» Records for the exercise
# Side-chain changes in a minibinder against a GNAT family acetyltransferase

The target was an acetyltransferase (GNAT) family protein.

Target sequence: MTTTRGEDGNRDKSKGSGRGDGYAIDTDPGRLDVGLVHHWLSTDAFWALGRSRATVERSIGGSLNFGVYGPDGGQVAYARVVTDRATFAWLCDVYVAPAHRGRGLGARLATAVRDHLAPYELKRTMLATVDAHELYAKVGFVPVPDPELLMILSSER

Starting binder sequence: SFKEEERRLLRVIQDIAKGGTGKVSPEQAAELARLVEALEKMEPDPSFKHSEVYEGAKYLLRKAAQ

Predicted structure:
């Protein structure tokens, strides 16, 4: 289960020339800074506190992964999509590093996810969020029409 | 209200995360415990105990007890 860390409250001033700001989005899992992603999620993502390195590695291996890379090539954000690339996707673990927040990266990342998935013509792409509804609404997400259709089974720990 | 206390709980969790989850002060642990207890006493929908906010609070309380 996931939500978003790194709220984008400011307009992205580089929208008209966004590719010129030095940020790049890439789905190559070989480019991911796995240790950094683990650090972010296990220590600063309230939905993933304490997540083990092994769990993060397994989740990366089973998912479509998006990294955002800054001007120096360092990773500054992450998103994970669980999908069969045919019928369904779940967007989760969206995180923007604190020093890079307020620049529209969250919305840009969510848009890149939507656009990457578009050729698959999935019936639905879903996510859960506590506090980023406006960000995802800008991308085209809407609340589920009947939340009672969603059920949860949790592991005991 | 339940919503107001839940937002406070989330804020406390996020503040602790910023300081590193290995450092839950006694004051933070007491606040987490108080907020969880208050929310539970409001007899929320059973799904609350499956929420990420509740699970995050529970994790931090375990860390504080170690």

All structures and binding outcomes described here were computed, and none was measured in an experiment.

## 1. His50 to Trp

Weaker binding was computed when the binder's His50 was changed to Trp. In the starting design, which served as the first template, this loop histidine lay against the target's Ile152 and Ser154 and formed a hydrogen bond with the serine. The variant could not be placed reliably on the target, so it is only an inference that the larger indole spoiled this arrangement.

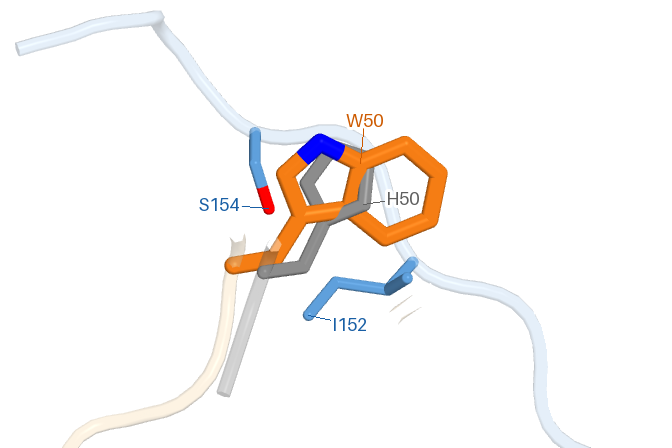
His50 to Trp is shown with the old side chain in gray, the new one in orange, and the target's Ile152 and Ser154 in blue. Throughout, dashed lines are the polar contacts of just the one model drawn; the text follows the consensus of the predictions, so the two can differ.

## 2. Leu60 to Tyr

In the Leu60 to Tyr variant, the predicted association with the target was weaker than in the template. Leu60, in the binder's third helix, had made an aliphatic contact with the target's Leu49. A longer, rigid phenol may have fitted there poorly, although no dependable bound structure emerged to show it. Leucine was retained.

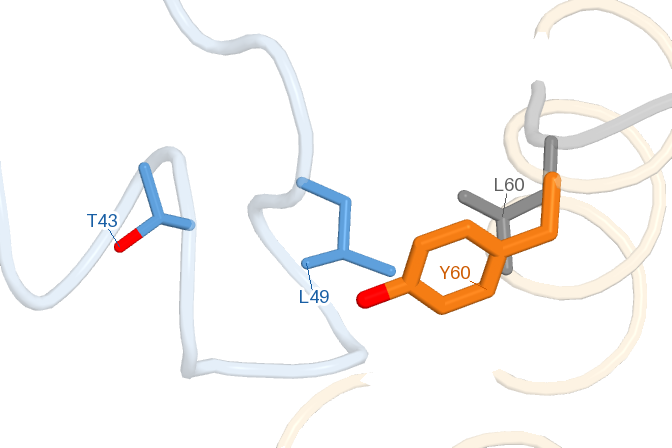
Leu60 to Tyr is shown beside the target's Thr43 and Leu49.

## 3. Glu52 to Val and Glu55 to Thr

» What to do
Copy out, from the data above, every line holding the word "shown".

» Solution for this exercise
His50 to Trp is shown with the old side chain in gray, the new one in orange, and the target's Ile152 and Ser154 in blue. Throughout, dashed lines are the polar contacts of just the one model drawn; the text follows the consensus of the predictions, so the two can differ.
Leu60 to Tyr is shown beside the target's Thr43 and Leu49.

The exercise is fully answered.